▶ EXERCISE
Please output exactly the lines below, starting at the line that has "4. P110I put" and ending at the line that has "Y59K laid onto", both included; leave out all pictures and include nothing else.

▶ DATA SHOWN
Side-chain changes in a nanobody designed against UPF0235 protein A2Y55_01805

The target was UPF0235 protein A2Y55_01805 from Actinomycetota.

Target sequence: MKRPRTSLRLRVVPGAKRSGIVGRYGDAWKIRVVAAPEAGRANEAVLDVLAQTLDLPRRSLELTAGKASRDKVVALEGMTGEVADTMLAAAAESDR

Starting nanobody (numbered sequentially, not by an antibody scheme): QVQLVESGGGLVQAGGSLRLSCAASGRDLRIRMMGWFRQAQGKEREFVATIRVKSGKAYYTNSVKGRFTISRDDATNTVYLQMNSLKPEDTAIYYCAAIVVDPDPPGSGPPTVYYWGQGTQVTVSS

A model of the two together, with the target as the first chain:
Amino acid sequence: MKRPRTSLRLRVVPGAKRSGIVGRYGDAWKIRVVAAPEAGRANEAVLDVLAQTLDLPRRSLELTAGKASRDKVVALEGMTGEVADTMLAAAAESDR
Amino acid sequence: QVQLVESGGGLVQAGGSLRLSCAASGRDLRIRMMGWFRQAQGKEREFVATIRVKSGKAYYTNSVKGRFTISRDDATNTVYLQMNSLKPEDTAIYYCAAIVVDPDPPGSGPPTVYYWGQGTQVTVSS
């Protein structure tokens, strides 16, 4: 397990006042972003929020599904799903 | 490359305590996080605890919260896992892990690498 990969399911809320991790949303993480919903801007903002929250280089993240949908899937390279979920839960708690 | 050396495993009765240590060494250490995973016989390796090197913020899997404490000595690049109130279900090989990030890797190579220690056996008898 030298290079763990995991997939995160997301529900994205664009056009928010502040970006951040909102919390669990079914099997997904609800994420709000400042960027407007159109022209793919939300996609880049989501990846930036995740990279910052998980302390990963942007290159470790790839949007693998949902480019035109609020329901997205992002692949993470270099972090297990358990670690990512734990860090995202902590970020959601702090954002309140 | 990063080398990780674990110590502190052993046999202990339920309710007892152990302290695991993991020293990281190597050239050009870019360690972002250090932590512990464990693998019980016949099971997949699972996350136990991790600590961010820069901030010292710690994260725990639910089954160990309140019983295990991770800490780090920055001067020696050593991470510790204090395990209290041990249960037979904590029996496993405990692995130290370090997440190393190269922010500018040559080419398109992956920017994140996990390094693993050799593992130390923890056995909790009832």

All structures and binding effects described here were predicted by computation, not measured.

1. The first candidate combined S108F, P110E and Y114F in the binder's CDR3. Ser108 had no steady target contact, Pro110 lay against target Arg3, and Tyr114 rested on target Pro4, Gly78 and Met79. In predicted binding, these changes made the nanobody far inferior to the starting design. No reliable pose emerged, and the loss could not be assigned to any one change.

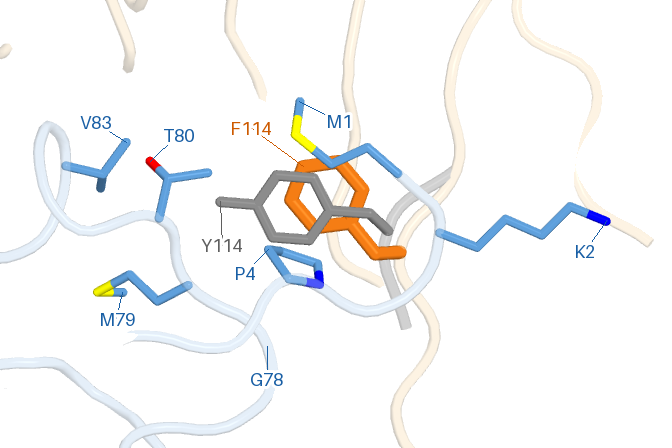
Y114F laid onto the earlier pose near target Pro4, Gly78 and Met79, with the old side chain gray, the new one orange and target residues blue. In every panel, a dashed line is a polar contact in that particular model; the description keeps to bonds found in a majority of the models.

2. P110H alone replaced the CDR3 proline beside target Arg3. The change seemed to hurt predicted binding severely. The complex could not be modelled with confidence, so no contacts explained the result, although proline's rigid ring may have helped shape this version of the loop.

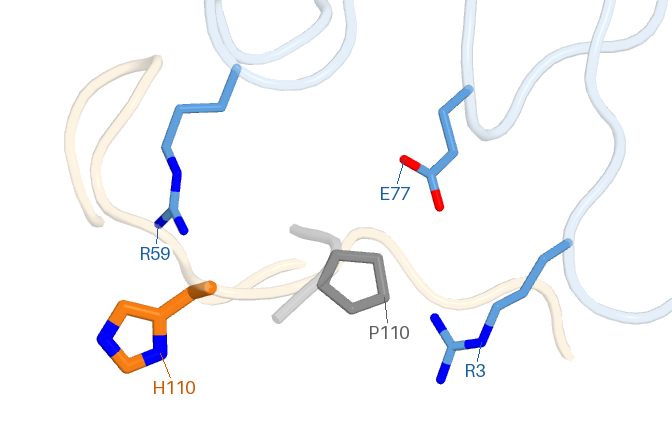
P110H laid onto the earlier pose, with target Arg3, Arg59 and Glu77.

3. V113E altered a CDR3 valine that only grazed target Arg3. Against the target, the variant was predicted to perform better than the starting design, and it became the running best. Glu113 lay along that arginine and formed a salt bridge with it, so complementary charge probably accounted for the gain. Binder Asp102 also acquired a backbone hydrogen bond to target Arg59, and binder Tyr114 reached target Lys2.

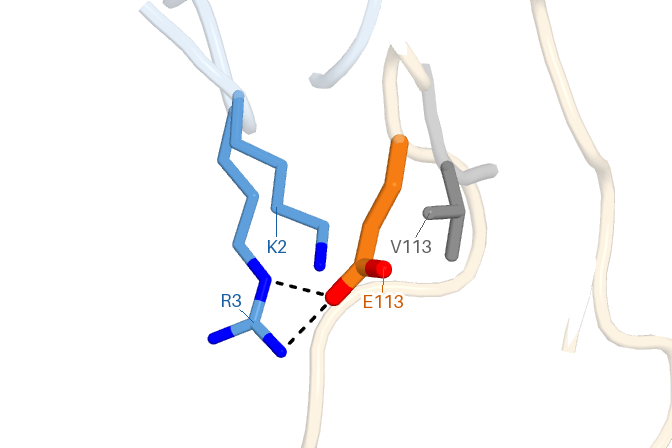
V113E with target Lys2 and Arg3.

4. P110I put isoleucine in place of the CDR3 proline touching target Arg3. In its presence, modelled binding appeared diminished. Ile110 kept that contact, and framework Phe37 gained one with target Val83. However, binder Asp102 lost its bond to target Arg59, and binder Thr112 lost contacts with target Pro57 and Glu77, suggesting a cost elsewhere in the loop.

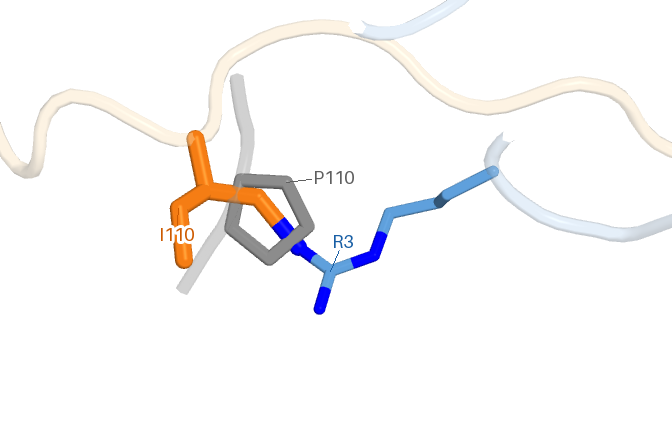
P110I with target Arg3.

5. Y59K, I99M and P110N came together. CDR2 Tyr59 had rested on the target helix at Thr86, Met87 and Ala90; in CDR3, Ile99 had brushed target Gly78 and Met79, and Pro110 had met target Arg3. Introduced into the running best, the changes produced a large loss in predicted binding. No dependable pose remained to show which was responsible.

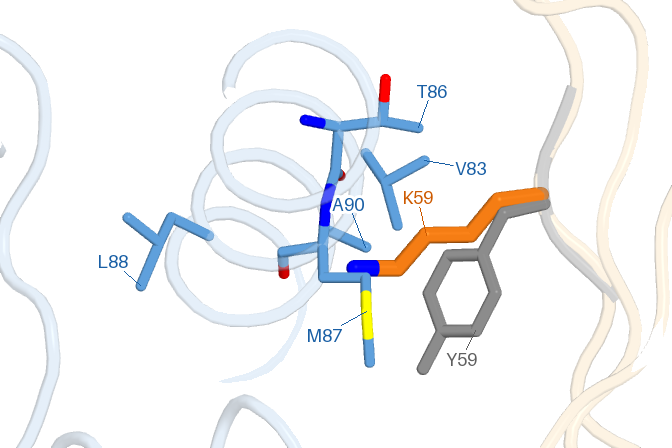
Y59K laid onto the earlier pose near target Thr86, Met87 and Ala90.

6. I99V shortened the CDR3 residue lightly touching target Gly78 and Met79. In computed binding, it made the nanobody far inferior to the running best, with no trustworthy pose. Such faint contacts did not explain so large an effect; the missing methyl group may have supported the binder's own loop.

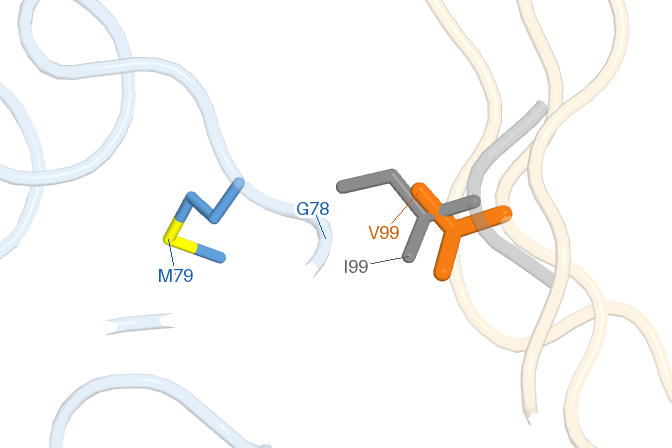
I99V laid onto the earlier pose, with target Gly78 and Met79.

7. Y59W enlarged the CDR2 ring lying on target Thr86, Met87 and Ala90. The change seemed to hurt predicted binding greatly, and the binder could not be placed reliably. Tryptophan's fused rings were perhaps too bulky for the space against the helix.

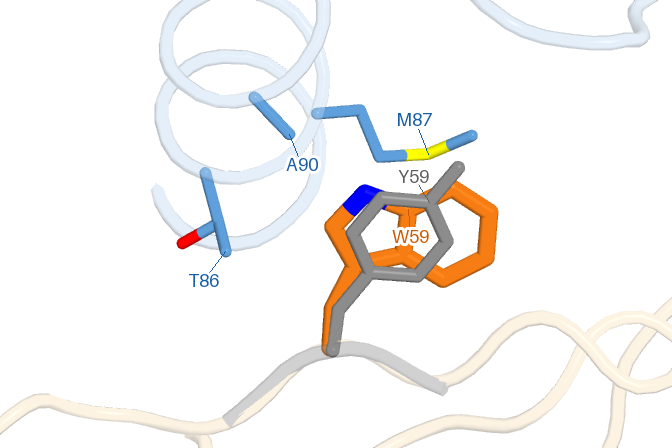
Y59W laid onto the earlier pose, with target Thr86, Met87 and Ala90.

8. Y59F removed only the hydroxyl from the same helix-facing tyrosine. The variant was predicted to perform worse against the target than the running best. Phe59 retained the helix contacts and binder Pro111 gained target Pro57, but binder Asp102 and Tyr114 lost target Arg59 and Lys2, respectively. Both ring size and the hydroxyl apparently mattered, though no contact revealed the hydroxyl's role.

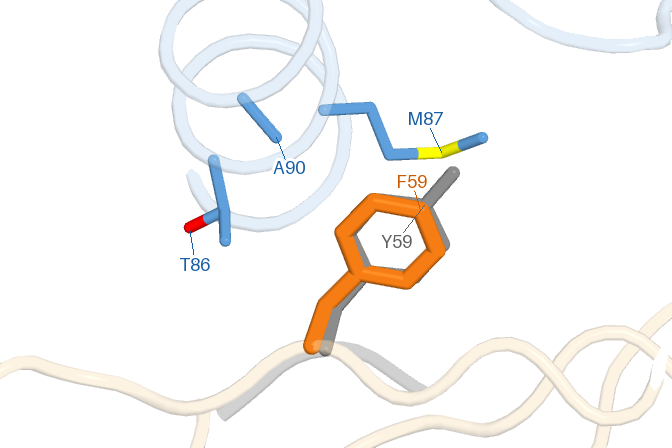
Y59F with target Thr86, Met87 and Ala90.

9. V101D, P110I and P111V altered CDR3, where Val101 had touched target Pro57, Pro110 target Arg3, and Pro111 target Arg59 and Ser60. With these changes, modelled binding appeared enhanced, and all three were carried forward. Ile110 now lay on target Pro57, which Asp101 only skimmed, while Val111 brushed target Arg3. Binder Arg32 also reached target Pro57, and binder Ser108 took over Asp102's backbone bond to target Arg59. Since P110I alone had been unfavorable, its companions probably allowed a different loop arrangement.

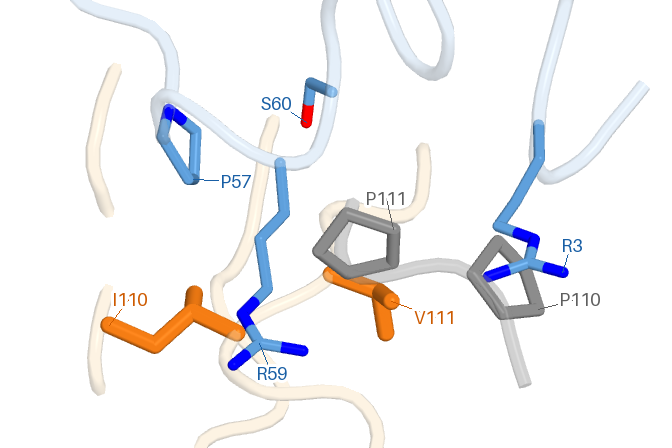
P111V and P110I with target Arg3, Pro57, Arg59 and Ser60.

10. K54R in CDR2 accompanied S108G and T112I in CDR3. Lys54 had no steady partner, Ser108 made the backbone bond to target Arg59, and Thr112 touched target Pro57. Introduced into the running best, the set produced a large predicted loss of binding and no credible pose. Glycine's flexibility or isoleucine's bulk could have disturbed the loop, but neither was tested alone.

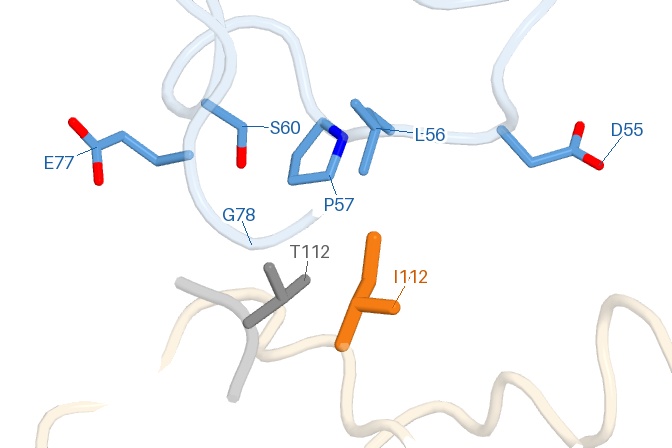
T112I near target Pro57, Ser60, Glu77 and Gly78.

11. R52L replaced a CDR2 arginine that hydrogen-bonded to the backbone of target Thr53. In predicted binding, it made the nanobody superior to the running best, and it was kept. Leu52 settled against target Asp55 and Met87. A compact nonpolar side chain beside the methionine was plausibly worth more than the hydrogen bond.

...

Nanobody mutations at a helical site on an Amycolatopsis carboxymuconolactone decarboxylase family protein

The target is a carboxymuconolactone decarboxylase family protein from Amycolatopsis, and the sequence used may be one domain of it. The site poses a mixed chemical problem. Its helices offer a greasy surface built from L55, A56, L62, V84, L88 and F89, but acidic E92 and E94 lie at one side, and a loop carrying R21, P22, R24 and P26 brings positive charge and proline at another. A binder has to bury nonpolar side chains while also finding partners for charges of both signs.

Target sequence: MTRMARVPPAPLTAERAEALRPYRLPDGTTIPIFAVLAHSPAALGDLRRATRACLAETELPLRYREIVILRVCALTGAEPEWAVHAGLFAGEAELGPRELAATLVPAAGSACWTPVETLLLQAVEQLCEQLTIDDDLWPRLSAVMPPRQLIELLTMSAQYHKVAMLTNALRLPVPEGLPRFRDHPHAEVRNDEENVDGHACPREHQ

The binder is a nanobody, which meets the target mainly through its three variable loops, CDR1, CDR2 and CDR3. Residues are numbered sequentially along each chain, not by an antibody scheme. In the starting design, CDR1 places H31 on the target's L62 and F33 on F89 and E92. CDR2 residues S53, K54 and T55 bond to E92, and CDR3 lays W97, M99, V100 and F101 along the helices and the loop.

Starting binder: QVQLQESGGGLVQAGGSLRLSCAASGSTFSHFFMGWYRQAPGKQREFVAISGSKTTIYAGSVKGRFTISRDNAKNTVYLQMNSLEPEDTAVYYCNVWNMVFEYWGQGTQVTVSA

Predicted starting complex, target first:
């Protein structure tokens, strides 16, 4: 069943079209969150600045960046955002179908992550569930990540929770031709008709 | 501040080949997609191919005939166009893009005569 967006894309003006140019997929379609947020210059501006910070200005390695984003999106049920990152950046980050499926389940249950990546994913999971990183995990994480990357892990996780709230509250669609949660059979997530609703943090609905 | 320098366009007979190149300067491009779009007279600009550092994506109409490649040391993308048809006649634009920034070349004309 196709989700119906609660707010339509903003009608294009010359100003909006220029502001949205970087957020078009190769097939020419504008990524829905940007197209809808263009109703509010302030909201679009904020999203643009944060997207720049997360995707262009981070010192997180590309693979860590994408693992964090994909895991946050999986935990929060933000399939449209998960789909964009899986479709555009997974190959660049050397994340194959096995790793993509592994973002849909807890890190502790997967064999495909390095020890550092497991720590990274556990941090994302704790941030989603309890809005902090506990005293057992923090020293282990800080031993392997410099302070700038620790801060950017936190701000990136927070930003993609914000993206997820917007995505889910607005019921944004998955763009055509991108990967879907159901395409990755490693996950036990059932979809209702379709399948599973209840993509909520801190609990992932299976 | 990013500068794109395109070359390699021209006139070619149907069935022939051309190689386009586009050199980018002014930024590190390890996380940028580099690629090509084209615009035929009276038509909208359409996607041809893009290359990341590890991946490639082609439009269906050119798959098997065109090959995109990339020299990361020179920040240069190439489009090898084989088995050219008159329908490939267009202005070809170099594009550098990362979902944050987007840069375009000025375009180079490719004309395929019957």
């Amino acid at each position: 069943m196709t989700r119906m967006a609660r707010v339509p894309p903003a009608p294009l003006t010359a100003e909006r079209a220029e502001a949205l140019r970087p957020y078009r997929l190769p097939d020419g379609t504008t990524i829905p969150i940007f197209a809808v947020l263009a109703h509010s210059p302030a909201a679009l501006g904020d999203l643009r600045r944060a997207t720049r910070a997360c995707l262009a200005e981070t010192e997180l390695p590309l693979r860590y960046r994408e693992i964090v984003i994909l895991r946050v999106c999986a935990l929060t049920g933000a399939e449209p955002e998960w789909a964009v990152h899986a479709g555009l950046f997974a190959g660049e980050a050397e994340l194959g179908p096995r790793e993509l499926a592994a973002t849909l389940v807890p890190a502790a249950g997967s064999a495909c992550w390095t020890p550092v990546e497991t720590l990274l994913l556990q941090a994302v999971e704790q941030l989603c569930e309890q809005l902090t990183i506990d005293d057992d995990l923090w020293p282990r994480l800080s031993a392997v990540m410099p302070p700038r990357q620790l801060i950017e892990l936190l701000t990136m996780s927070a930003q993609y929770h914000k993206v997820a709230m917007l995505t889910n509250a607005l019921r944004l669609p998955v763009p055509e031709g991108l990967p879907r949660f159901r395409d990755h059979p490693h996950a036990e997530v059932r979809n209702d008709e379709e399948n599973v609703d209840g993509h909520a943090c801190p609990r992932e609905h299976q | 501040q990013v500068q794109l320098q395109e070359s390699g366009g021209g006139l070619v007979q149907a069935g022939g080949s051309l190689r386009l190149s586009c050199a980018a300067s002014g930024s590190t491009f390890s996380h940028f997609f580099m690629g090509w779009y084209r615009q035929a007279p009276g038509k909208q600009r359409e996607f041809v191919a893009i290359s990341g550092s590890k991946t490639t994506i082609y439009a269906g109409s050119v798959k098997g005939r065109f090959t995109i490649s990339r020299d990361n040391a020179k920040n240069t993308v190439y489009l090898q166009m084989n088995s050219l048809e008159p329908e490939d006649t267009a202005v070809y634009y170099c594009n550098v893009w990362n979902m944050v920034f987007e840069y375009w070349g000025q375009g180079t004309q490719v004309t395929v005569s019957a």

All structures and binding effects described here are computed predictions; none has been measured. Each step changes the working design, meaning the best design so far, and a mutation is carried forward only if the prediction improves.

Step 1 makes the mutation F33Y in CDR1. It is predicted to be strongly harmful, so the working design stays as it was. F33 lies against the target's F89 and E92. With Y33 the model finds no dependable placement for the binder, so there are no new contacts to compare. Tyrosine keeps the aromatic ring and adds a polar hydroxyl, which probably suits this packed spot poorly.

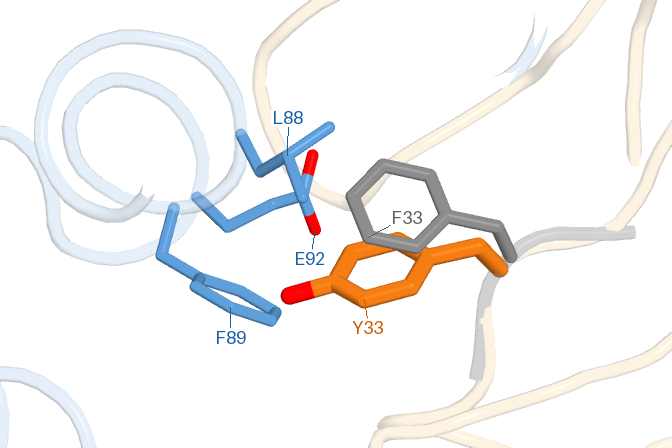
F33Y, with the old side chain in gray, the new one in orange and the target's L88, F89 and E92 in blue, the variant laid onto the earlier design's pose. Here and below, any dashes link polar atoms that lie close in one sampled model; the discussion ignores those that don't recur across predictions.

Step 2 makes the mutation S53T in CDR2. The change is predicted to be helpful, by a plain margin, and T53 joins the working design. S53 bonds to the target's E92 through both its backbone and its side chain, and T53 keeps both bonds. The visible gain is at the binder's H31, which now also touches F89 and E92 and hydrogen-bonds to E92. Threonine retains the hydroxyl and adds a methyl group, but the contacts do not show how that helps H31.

▶ REPLY TO THE EXERCISE
4. P110I put isoleucine in place of the CDR3 proline touching target Arg3. In its presence, modelled binding appeared diminished. Ile110 kept that contact, and framework Phe37 gained one with target Val83. However, binder Asp102 lost its bond to target Arg59, and binder Thr112 lost contacts with target Pro57 and Glu77, suggesting a cost elsewhere in the loop.

P110I with target Arg3.

5. Y59K, I99M and P110N came together. CDR2 Tyr59 had rested on the target helix at Thr86, Met87 and Ala90; in CDR3, Ile99 had brushed target Gly78 and Met79, and Pro110 had met target Arg3. Introduced into the running best, the changes produced a large loss in predicted binding. No dependable pose remained to show which was responsible.

Y59K laid onto the earlier pose near target Thr86, Met87 and Ala90.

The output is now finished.